Parity Doubling as a Tool for Right-handed Current Searches

TL;DR

This paper introduces a method using parity doubling of vector and axial mesons to better isolate and measure right-handed currents in heavy-to-light B decays, reducing theoretical uncertainties.

Contribution

It proposes exploiting parity-degenerate meson pairs to control long-distance effects, improving the sensitivity of right-handed current searches beyond the Standard Model.

Findings

Enhanced precision in measuring right-handed currents.

Reduced theoretical uncertainties by an order of magnitude.

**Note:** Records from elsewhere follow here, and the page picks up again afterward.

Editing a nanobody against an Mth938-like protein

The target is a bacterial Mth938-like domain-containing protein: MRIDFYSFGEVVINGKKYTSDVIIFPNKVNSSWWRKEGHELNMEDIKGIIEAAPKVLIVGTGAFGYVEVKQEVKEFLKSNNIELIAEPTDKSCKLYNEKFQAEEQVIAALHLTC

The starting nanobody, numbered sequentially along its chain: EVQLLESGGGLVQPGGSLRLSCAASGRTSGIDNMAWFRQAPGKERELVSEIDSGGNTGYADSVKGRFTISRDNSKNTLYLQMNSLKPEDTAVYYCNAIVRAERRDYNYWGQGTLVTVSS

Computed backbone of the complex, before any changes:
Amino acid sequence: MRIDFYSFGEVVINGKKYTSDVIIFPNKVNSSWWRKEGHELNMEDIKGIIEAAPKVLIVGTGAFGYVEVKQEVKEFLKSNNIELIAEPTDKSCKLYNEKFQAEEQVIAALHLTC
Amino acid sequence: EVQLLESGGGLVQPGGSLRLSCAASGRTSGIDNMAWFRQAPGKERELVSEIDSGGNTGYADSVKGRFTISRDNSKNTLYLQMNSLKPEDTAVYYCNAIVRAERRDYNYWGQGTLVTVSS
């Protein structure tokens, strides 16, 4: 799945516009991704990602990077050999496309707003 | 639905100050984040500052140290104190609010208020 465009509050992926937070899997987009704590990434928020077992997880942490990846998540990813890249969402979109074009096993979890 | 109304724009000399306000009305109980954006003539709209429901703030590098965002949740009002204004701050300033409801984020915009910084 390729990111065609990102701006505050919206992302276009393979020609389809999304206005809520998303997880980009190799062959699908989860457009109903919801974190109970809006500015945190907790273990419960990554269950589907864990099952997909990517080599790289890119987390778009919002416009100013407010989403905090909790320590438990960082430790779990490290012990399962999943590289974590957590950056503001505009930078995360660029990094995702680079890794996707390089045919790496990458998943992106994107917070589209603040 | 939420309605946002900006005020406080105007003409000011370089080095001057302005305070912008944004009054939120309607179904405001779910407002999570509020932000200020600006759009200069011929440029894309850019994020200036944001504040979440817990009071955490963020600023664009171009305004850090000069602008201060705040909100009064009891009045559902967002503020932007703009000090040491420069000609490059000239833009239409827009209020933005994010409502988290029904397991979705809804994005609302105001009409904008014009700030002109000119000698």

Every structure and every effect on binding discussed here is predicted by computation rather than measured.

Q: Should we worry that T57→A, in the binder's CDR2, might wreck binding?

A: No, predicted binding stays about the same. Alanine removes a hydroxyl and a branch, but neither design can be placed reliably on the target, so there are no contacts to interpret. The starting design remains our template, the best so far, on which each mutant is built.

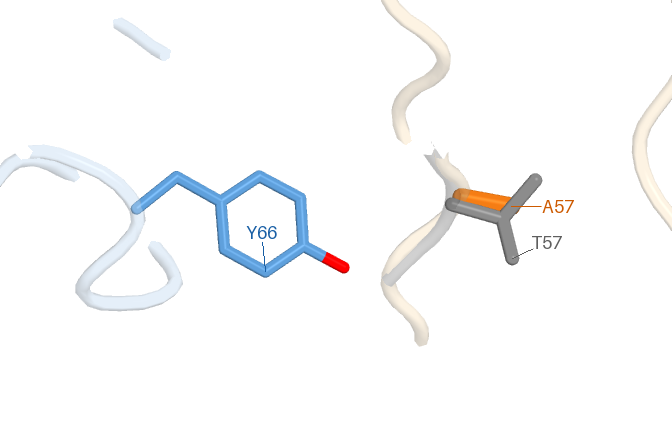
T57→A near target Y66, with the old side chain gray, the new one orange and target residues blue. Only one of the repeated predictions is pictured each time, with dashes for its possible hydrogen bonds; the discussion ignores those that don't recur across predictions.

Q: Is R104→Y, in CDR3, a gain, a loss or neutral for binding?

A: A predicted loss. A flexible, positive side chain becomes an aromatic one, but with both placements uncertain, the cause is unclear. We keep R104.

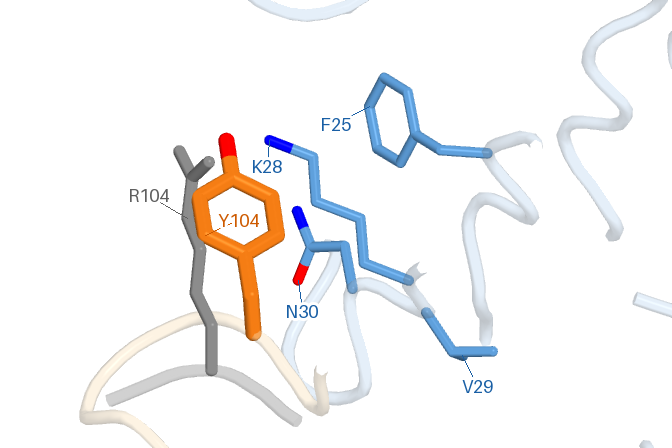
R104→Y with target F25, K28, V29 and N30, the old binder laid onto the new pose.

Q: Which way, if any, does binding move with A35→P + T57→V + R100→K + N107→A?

Identified clean null-test observables for new physics.

Abstract

The V-A structure of the weak interactions leads to definite amplitude hierarchies in exclusive heavy-to-light decays mediated by $b \to (d,s)\gamma$ and $b \to (d,s) \ell \bar{\ell}$. However, the extraction of right-handed currents beyond the Standard Model is contaminated by V-A long-distance contributions leaking into right-handed amplitudes. We propose that these quantum-number changing long-distance contributions can be controlled by considering the almost parity-degenerate vector meson final states by exploiting the opposite relative sign of left- versus right-handed amplitudes. For example, measuring the time-dependent rates of a pair of vector $V(J^P=1^-)$ and axial $A(1^+)$ mesons in $B \to (V,A) \gamma$, up to an order of magnitude is gained on the theory uncertainty prediction, controlled by long-distance ratios to the right-handed amplitude. This renders these decays clean probes to null tests, from the theory side.